### Action item
Print every record exactly, but leave out the pictures.

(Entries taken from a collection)
# # #

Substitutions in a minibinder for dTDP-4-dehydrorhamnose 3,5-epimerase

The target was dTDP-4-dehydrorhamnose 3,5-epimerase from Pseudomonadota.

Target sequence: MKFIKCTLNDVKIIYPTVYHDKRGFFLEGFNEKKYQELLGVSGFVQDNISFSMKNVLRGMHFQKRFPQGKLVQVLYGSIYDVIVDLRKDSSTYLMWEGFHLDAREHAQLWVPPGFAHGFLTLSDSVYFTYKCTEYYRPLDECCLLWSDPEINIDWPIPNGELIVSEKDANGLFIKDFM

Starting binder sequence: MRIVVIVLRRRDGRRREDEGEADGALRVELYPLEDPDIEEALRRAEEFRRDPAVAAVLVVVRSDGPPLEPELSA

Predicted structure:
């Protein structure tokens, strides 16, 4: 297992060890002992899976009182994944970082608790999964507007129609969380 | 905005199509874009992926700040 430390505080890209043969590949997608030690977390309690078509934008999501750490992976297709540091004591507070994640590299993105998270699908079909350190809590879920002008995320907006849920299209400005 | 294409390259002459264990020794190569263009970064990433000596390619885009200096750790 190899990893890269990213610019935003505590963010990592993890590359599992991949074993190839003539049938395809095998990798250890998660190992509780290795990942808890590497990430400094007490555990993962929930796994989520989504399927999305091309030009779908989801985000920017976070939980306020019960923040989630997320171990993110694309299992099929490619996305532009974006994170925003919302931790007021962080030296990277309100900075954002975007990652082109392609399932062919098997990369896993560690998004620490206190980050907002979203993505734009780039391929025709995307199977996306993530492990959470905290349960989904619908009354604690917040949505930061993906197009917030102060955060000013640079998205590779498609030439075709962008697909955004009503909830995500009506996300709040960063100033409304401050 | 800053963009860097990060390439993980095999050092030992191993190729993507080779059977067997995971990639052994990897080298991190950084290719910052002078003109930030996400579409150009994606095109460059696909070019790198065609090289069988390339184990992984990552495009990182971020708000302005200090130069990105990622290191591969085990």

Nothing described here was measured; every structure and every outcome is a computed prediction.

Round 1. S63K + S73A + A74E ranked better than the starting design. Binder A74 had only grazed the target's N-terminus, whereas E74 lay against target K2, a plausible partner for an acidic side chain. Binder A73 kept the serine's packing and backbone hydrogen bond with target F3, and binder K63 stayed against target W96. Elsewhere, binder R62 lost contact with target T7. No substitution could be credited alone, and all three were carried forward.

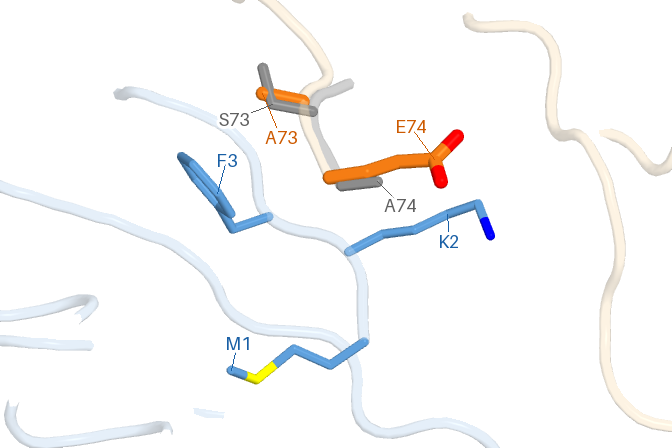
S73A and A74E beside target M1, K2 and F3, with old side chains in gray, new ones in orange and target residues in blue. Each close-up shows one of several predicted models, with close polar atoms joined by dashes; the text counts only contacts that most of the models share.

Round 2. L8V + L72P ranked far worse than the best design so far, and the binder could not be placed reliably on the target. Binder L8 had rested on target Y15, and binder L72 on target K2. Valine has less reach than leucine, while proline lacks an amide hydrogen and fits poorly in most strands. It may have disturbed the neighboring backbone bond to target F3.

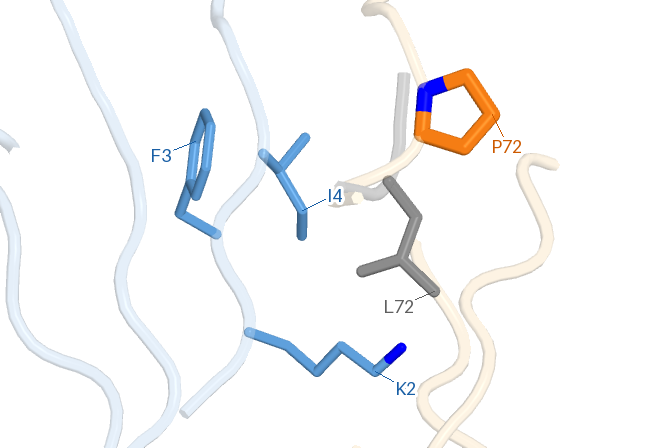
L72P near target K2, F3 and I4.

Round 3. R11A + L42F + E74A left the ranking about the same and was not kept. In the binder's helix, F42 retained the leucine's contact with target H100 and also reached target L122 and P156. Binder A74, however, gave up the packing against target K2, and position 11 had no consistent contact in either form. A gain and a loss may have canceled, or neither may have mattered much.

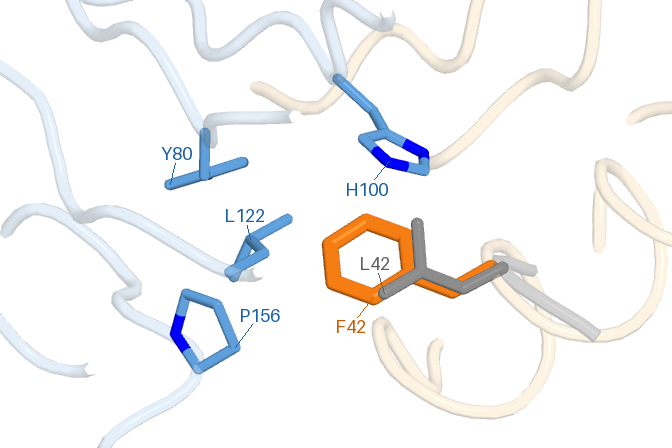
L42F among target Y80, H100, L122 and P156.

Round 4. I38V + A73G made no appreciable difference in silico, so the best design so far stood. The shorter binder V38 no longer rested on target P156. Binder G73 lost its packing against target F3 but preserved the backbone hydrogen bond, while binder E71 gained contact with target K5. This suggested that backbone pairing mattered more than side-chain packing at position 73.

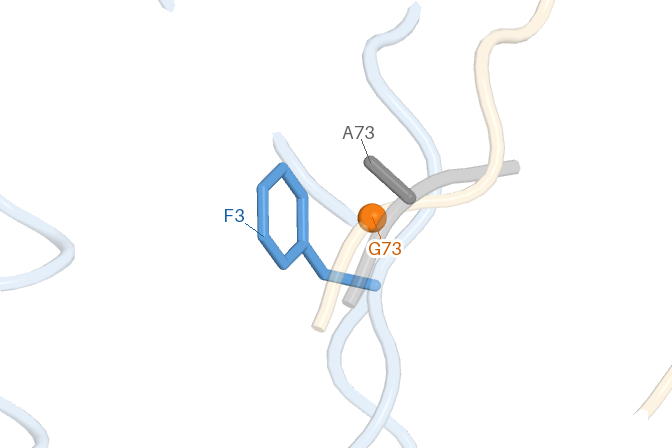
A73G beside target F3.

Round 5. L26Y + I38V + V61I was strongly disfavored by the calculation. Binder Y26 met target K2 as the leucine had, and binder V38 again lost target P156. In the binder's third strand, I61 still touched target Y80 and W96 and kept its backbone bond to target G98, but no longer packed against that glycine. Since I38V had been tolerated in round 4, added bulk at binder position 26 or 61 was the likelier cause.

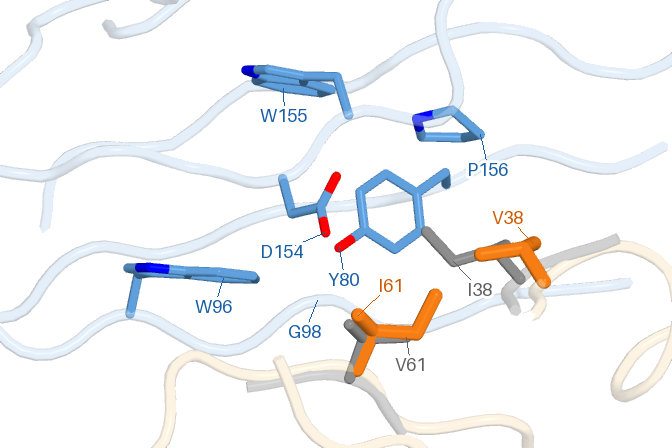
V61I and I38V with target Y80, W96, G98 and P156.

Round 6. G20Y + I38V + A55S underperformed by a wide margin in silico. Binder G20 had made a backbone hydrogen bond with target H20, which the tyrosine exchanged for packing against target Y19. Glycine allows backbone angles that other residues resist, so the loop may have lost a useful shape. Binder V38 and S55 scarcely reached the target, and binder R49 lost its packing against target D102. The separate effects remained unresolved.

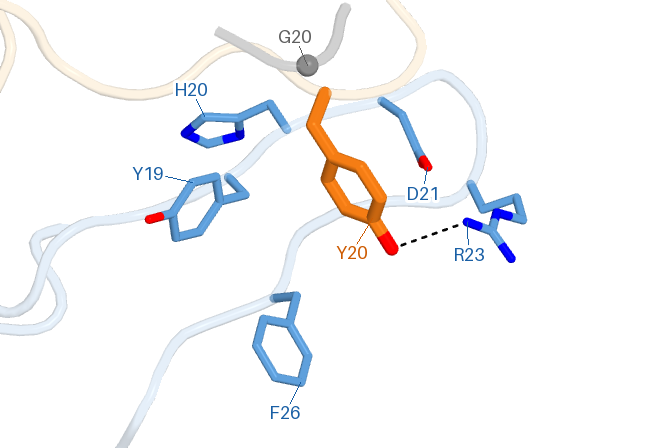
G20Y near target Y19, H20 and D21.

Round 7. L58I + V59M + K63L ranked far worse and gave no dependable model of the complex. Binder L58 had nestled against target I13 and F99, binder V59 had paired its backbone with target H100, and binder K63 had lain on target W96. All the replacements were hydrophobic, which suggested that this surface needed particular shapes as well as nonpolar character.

# # #

### Exercise result
Substitutions in a minibinder for dTDP-4-dehydrorhamnose 3,5-epimerase

The target was dTDP-4-dehydrorhamnose 3,5-epimerase from Pseudomonadota.

Target sequence: MKFIKCTLNDVKIIYPTVYHDKRGFFLEGFNEKKYQELLGVSGFVQDNISFSMKNVLRGMHFQKRFPQGKLVQVLYGSIYDVIVDLRKDSSTYLMWEGFHLDAREHAQLWVPPGFAHGFLTLSDSVYFTYKCTEYYRPLDECCLLWSDPEINIDWPIPNGELIVSEKDANGLFIKDFM

Starting binder sequence: MRIVVIVLRRRDGRRREDEGEADGALRVELYPLEDPDIEEALRRAEEFRRDPAVAAVLVVVRSDGPPLEPELSA

Predicted structure:
């Protein structure tokens, strides 16, 4: 297992060890002992899976009182994944970082608790999964507007129609969380 | 905005199509874009992926700040 430390505080890209043969590949997608030690977390309690078509934008999501750490992976297709540091004591507070994640590299993105998270699908079909350190809590879920002008995320907006849920299209400005 | 294409390259002459264990020794190569263009970064990433000596390619885009200096750790 190899990893890269990213610019935003505590963010990592993890590359599992991949074993190839003539049938395809095998990798250890998660190992509780290795990942808890590497990430400094007490555990993962929930796994989520989504399927999305091309030009779908989801985000920017976070939980306020019960923040989630997320171990993110694309299992099929490619996305532009974006994170925003919302931790007021962080030296990277309100900075954002975007990652082109392609399932062919098997990369896993560690998004620490206190980050907002979203993505734009780039391929025709995307199977996306993530492990959470905290349960989904619908009354604690917040949505930061993906197009917030102060955060000013640079998205590779498609030439075709962008697909955004009503909830995500009506996300709040960063100033409304401050 | 800053963009860097990060390439993980095999050092030992191993190729993507080779059977067997995971990639052994990897080298991190950084290719910052002078003109930030996400579409150009994606095109460059696909070019790198065609090289069988390339184990992984990552495009990182971020708000302005200090130069990105990622290191591969085990």

Nothing described here was measured; every structure and every outcome is a computed prediction.

Round 1. S63K + S73A + A74E ranked better than the starting design. Binder A74 had only grazed the target's N-terminus, whereas E74 lay against target K2, a plausible partner for an acidic side chain. Binder A73 kept the serine's packing and backbone hydrogen bond with target F3, and binder K63 stayed against target W96. Elsewhere, binder R62 lost contact with target T7. No substitution could be credited alone, and all three were carried forward.

S73A and A74E beside target M1, K2 and F3, with old side chains in gray, new ones in orange and target residues in blue. Each close-up shows one of several predicted models, with close polar atoms joined by dashes; the text counts only contacts that most of the models share.

Round 2. L8V + L72P ranked far worse than the best design so far, and the binder could not be placed reliably on the target. Binder L8 had rested on target Y15, and binder L72 on target K2. Valine has less reach than leucine, while proline lacks an amide hydrogen and fits poorly in most strands. It may have disturbed the neighboring backbone bond to target F3.

L72P near target K2, F3 and I4.

Round 3. R11A + L42F + E74A left the ranking about the same and was not kept. In the binder's helix, F42 retained the leucine's contact with target H100 and also reached target L122 and P156. Binder A74, however, gave up the packing against target K2, and position 11 had no consistent contact in either form. A gain and a loss may have canceled, or neither may have mattered much.

L42F among target Y80, H100, L122 and P156.

Round 4. I38V + A73G made no appreciable difference in silico, so the best design so far stood. The shorter binder V38 no longer rested on target P156. Binder G73 lost its packing against target F3 but preserved the backbone hydrogen bond, while binder E71 gained contact with target K5. This suggested that backbone pairing mattered more than side-chain packing at position 73.

A73G beside target F3.

Round 5. L26Y + I38V + V61I was strongly disfavored by the calculation. Binder Y26 met target K2 as the leucine had, and binder V38 again lost target P156. In the binder's third strand, I61 still touched target Y80 and W96 and kept its backbone bond to target G98, but no longer packed against that glycine. Since I38V had been tolerated in round 4, added bulk at binder position 26 or 61 was the likelier cause.

V61I and I38V with target Y80, W96, G98 and P156.

Round 6. G20Y + I38V + A55S underperformed by a wide margin in silico. Binder G20 had made a backbone hydrogen bond with target H20, which the tyrosine exchanged for packing against target Y19. Glycine allows backbone angles that other residues resist, so the loop may have lost a useful shape. Binder V38 and S55 scarcely reached the target, and binder R49 lost its packing against target D102. The separate effects remained unresolved.

G20Y near target Y19, H20 and D21.

Round 7. L58I + V59M + K63L ranked far worse and gave no dependable model of the complex. Binder L58 had nestled against target I13 and F99, binder V59 had paired its backbone with target H100, and binder K63 had lain on target W96. All the replacements were hydrophobic, which suggested that this surface needed particular shapes as well as nonpolar character.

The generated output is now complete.